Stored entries
··········

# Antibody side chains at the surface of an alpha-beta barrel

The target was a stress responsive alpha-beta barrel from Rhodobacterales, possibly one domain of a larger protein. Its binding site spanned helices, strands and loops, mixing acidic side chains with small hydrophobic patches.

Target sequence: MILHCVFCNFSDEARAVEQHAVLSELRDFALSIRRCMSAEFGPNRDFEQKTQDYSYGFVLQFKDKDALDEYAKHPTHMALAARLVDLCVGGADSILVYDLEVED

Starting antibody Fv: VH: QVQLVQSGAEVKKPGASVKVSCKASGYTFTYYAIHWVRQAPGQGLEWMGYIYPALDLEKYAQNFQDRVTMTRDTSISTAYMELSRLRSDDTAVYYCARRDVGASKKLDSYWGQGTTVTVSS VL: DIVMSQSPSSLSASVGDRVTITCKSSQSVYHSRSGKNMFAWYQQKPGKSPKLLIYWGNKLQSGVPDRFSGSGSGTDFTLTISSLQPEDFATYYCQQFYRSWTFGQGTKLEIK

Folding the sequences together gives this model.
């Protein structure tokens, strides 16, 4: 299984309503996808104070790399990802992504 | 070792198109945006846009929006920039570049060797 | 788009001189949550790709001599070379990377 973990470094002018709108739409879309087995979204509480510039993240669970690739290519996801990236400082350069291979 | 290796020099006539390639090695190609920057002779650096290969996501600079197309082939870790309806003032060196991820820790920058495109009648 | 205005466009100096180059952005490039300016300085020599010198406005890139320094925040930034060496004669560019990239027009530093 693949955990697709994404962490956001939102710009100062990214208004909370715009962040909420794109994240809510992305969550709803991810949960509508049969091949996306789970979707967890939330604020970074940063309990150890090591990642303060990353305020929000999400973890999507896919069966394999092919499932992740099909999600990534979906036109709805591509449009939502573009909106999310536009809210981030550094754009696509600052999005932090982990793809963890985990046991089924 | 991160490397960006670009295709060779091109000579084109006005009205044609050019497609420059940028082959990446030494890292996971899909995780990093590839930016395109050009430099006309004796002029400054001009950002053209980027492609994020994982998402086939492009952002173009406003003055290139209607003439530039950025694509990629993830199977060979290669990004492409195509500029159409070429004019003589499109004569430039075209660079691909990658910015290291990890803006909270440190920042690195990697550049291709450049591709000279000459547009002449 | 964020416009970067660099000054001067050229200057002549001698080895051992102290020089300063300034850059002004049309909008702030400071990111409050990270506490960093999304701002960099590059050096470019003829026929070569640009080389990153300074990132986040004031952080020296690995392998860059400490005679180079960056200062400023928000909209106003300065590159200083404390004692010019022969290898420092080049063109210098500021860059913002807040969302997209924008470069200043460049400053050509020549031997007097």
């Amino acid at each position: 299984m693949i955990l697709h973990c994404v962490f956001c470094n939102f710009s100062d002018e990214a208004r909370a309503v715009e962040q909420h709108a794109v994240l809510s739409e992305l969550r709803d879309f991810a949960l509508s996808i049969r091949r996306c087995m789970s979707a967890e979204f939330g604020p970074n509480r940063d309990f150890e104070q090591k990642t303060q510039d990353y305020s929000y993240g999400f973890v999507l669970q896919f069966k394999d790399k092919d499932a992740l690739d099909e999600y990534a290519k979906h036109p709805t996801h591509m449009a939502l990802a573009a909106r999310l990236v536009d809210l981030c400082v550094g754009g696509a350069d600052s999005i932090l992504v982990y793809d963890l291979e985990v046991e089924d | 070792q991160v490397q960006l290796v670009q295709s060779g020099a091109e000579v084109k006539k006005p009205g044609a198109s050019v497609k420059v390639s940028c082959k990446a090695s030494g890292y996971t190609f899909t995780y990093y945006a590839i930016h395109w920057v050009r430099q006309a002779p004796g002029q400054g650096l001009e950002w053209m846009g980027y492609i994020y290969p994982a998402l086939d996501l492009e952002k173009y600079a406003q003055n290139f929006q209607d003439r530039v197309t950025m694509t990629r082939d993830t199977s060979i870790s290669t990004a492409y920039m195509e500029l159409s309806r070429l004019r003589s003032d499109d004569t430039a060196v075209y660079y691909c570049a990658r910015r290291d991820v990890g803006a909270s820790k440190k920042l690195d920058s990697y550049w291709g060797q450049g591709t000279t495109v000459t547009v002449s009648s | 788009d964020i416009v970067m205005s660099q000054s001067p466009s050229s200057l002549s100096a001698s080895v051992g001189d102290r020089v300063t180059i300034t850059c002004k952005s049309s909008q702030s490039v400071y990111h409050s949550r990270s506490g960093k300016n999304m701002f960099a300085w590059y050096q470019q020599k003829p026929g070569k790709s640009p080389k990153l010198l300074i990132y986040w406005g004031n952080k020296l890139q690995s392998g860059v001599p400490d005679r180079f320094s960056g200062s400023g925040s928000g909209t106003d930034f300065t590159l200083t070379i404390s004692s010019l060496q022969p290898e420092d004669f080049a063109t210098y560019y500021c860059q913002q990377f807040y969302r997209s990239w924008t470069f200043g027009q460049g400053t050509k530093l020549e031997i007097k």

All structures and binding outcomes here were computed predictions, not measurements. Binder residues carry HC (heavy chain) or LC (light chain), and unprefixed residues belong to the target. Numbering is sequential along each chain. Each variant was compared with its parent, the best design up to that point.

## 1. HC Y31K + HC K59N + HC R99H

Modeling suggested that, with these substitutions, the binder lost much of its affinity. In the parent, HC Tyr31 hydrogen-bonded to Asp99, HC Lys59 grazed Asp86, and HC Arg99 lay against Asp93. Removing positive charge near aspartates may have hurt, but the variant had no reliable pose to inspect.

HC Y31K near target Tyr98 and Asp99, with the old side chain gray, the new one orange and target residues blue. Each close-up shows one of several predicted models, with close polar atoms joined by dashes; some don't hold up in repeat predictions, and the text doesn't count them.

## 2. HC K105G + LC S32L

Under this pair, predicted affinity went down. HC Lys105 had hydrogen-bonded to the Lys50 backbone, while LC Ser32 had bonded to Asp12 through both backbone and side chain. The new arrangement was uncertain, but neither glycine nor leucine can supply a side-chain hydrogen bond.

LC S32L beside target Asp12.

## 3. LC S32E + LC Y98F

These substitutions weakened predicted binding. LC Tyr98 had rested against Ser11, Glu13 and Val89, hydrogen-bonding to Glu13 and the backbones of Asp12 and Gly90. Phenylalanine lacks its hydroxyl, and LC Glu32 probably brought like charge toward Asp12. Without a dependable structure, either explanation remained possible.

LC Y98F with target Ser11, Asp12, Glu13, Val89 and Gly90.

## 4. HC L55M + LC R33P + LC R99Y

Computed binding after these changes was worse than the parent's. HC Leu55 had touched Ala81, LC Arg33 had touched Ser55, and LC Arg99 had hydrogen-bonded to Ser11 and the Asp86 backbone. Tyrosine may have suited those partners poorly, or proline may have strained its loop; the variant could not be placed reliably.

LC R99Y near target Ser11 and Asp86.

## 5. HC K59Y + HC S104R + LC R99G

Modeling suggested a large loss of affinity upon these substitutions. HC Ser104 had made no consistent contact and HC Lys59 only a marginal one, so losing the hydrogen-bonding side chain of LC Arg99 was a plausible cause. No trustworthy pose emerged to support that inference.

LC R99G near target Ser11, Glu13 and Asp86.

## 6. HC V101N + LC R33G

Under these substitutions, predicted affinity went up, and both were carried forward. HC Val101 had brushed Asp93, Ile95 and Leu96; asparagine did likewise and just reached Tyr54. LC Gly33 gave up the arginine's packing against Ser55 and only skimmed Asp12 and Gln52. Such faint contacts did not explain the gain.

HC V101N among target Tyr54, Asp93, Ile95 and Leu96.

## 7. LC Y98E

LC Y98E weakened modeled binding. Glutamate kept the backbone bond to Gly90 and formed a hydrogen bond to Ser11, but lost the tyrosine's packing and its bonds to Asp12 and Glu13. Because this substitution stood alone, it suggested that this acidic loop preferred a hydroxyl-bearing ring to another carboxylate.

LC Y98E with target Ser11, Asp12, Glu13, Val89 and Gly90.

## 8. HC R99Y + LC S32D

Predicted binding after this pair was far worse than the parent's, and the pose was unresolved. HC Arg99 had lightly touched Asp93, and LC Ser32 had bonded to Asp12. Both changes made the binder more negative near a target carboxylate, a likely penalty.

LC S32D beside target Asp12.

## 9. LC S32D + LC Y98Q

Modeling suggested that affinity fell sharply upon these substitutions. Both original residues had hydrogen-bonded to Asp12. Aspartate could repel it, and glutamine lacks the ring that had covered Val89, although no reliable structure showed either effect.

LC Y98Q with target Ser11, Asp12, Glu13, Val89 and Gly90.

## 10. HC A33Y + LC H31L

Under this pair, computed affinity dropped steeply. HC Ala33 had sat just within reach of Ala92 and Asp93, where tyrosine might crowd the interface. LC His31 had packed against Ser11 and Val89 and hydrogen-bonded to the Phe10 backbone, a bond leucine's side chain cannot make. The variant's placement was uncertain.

··········

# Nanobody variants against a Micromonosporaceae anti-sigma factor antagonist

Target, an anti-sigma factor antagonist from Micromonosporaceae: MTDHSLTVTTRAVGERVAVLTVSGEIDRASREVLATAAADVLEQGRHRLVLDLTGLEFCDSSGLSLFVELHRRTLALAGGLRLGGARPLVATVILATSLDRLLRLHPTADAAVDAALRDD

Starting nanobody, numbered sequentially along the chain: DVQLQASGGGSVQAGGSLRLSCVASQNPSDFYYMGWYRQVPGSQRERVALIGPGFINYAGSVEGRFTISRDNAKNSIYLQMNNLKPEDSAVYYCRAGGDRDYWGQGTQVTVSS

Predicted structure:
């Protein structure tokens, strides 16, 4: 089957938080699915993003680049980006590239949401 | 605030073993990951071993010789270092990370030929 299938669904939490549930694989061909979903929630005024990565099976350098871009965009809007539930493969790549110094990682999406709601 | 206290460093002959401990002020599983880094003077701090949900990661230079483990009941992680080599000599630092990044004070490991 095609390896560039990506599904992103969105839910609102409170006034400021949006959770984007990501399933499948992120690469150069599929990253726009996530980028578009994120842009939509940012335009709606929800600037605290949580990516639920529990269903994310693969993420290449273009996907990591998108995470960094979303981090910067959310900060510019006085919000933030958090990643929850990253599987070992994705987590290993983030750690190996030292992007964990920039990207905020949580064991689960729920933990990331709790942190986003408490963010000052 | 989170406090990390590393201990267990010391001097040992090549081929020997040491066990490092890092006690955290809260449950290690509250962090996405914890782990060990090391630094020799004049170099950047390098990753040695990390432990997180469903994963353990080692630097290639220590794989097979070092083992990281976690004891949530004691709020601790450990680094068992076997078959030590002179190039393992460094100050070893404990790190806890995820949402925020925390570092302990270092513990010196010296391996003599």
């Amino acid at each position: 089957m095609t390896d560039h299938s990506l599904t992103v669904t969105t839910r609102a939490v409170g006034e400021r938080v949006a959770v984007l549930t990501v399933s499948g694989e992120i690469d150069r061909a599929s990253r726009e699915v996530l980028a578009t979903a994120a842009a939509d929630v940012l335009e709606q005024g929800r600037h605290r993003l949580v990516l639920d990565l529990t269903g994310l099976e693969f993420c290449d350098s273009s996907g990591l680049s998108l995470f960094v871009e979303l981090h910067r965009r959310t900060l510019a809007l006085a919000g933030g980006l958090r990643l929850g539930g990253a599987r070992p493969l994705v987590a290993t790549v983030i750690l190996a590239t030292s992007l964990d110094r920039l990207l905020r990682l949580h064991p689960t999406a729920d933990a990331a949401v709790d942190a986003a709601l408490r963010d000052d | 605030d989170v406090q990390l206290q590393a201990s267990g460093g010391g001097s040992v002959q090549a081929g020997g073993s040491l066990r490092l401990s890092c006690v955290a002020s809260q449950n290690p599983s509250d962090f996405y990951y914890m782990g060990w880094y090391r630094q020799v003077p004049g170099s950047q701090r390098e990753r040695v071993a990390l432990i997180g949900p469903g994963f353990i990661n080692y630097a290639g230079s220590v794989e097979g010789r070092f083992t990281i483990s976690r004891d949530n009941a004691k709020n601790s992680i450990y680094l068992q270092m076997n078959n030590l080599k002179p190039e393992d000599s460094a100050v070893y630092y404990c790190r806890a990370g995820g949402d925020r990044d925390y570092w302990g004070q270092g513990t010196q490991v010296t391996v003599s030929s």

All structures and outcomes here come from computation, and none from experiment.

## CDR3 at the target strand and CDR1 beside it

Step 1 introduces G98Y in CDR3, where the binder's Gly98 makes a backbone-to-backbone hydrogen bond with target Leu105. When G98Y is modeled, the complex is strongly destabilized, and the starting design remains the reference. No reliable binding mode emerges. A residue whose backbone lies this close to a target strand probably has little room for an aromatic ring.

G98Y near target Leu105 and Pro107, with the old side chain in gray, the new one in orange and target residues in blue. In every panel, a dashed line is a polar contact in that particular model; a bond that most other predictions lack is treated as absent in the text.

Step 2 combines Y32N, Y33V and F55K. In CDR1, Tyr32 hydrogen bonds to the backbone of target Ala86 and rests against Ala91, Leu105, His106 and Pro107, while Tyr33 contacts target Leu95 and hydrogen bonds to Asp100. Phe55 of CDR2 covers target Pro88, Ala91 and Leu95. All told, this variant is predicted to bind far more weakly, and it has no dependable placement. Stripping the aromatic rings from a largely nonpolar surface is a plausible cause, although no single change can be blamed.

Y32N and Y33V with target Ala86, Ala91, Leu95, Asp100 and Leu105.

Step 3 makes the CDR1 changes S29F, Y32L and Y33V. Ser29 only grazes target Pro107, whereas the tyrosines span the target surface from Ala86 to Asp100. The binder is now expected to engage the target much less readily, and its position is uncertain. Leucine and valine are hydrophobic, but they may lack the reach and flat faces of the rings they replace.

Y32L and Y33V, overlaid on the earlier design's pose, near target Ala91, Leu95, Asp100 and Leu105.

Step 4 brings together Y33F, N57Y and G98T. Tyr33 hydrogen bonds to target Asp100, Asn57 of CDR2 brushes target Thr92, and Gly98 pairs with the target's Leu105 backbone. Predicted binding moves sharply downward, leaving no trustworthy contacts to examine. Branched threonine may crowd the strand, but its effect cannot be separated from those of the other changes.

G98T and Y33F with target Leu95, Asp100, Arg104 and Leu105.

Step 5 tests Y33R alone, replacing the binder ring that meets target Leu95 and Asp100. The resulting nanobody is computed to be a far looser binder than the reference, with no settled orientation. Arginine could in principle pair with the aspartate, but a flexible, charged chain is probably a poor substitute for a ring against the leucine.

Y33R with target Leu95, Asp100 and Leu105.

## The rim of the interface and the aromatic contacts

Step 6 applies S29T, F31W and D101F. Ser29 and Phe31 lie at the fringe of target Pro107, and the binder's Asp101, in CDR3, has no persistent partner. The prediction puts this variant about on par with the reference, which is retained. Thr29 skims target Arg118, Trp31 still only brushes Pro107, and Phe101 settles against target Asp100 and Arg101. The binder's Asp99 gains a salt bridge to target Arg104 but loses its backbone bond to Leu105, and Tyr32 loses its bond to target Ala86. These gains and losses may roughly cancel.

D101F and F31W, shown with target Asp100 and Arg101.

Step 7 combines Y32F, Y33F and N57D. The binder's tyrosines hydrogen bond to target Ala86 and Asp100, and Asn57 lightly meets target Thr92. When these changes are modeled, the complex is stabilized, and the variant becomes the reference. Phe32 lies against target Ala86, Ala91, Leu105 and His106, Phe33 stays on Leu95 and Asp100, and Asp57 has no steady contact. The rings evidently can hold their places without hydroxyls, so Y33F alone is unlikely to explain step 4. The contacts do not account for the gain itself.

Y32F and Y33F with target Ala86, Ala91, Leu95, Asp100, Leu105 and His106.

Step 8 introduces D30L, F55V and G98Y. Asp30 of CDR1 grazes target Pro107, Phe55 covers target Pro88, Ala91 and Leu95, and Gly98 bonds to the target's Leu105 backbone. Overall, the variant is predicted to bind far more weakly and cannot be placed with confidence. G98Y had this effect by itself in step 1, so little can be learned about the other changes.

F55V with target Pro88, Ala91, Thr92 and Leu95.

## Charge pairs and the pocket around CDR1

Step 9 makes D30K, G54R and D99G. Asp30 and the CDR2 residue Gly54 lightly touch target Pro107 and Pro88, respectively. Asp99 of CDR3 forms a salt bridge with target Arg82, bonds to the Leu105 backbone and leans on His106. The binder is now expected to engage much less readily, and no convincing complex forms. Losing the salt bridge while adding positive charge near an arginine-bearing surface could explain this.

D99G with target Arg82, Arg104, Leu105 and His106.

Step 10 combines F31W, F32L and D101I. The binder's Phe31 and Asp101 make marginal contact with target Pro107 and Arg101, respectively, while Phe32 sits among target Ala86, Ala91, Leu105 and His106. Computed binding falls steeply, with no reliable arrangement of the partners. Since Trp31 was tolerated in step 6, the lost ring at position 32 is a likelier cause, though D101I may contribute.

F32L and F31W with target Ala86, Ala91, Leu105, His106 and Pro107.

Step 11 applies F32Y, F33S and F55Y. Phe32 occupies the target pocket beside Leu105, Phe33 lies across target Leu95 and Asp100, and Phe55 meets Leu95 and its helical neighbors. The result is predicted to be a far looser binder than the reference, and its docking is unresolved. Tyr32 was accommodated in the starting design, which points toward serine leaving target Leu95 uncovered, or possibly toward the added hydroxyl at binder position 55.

··········

**REQUIREMENT**
Scan the data above and report each line in which "trustworthy" is present.

**REPLY**
Modeling suggested a large loss of affinity upon these substitutions. HC Ser104 had made no consistent contact and HC Lys59 only a marginal one, so losing the hydrogen-bonding side chain of LC Arg99 was a plausible cause. No trustworthy pose emerged to support that inference.
Step 4 brings together Y33F, N57Y and G98T. Tyr33 hydrogen bonds to target Asp100, Asn57 of CDR2 brushes target Thr92, and Gly98 pairs with the target's Leu105 backbone. Predicted binding moves sharply downward, leaving no trustworthy contacts to examine. Branched threonine may crowd the strand, but its effect cannot be separated from those of the other changes.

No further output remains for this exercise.